Looking back: Sunshine PHP 2013

Warning: there is some name dropping. Okay, a lot of it. The only goal of it is to try and convey the extreem importance of attending smaller conferences like Sunshine PHP. Close knit communities in tight quarters breed very interesting opportunities to talk to people you normally might not have a chance to. Take advantage of it every chance you get.

First, show up early

If at all possible, come in the day before the event. Not only will you wake up rested for the conference, but you can take part in pre-conference festivities. The night before the conference, a rather large group of us all went out to dinner together. In no particular order (and please forgive me if I have left anyone out, or added anyone, it has been quite a few days): Jim Ruga, John Kary, Brian Fenton, Jeff Carouth, Sebastian Bergmann, Anthony Ferarra, Matt Davis, Damon Jones, Matt Frost, Beth Tucker-Long (and her family), and Lonnie Brown.

Now even if you’re not super community savvy, a few of those names should stick out like a very sore thumb.

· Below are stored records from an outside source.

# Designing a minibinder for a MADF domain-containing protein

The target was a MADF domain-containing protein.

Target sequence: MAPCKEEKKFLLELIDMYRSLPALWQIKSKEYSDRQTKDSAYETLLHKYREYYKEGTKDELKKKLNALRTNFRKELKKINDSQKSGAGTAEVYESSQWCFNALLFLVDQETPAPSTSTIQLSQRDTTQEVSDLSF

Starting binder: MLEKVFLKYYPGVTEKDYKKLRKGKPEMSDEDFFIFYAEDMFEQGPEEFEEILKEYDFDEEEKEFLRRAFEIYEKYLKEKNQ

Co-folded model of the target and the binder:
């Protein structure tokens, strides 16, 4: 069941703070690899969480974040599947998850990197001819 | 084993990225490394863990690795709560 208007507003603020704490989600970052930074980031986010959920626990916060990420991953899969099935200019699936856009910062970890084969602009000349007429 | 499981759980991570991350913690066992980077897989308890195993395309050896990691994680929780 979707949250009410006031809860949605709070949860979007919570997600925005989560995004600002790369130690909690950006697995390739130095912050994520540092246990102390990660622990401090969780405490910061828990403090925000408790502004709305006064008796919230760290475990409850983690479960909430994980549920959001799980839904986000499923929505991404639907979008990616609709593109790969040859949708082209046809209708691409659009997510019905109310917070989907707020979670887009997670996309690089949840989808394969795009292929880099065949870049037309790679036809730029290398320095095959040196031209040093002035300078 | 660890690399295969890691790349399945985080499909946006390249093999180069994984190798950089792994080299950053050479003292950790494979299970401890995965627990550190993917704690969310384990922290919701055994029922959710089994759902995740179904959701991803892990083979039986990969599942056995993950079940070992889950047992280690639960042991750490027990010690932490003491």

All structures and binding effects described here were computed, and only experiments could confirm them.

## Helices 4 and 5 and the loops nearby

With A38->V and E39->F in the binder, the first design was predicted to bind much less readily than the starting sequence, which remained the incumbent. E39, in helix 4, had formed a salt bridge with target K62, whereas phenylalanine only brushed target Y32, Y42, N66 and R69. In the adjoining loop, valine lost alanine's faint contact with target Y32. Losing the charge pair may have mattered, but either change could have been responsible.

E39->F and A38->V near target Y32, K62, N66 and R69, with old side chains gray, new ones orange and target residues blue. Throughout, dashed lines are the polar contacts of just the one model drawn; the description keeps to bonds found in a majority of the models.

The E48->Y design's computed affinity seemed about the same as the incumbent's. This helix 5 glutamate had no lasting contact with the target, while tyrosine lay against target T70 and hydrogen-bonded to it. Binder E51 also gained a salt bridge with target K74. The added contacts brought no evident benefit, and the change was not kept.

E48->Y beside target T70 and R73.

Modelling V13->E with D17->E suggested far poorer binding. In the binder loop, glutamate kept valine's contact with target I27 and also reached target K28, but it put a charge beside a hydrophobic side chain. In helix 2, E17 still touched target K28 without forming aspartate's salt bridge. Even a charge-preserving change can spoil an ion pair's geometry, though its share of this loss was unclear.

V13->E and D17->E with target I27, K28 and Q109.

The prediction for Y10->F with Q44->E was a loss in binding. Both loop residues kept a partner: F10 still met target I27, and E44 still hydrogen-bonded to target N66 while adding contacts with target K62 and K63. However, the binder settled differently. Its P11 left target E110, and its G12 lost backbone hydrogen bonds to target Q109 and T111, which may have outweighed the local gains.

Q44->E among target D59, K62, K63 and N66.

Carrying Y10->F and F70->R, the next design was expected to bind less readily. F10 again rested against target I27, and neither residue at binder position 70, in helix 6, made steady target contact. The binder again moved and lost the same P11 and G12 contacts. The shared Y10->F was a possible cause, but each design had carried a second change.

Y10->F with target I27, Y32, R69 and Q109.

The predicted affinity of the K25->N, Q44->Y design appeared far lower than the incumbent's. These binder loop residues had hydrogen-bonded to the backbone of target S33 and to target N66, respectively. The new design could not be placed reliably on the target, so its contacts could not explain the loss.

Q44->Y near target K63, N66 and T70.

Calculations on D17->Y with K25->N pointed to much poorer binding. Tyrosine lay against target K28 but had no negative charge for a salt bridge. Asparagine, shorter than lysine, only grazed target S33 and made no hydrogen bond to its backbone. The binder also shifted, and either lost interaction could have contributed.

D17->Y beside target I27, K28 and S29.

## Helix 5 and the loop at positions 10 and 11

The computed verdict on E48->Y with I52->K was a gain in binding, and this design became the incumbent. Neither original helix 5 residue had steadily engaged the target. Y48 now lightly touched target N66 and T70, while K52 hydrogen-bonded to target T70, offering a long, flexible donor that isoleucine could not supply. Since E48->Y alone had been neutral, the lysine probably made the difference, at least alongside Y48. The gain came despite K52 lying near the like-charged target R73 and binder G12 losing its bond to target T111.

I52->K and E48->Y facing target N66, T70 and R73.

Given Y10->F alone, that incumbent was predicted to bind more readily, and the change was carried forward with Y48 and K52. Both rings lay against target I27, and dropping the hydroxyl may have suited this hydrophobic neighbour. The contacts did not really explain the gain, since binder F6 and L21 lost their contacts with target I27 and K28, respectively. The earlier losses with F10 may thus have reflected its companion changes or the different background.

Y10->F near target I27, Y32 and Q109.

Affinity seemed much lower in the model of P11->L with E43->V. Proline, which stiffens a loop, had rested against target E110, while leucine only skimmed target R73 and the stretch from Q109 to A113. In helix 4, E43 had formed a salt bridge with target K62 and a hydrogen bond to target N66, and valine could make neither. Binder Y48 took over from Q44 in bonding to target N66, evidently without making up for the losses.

Second, don’t forget the hallway track

I know, I know. You’re excited to go see all the speakers give their talks. By all means, if there are talks that look like they absolutely cannot be missed, then go watch them! However, don’t forget that you will likely be missing a rare opportunity to sit down and have a (near) one-on-one conversation with someone you normally may not run into. I lost count of the number of times I saw Cal Evans and Paul M. Jones talking at a table with a couple empty chairs, or Anthony Ferarra, or any number of people. If there’s someone you want to be able to have a prolonged conversation with, look out for them between talks and talk to them.

Third, be actively involved

The more you participate in the conference, the more you will get out of it. Join the hackathon, play jeopardy, or just Drink With Friends(tm) (seriously, how is that NOT a game yet??). Introduce yourself. Break out of your shell. As out of place as you feel, others feel the same and are just hoping someone comes and talks to them. If you talk first, then you don’t have to wait so long! Want to meet someone but not feeling up to introducing yourself? Come find me (or, if I’m not there, ping me on twitter and I’ll try to find someone to help you!) and I will go do the “hard awkward part” of the initial introduction.

Seriously. The PHP community is an amazing group of people. If you love the community, it will love you back. I’m not just talking about the publicly visible members, I’m talking about everyone. Each and every one of us contributes to the community in our own way, and it needs all of us to thrive. Coming to events like Sunshine PHP helps to foster the community feeling, because people stop being these faceless nicknames. It makes it easier to communicate with people online, and helps you feel like less of an “impostor” at future events, as instead of simply going to a conference, you get to go see your friends again!

2 Comments

  1. cordoval

    agree, nice blogpost with a touch of retrospective, wish you could have pulled me aside and told me this trick.
    Anyways it was good, looking forward.

    encouragements in all good

    Reply

  2. Jake A. Smith

    Show up early and stay late! The best conversations I had where after the closing day talks when everyone finally slowed down long enough to breath.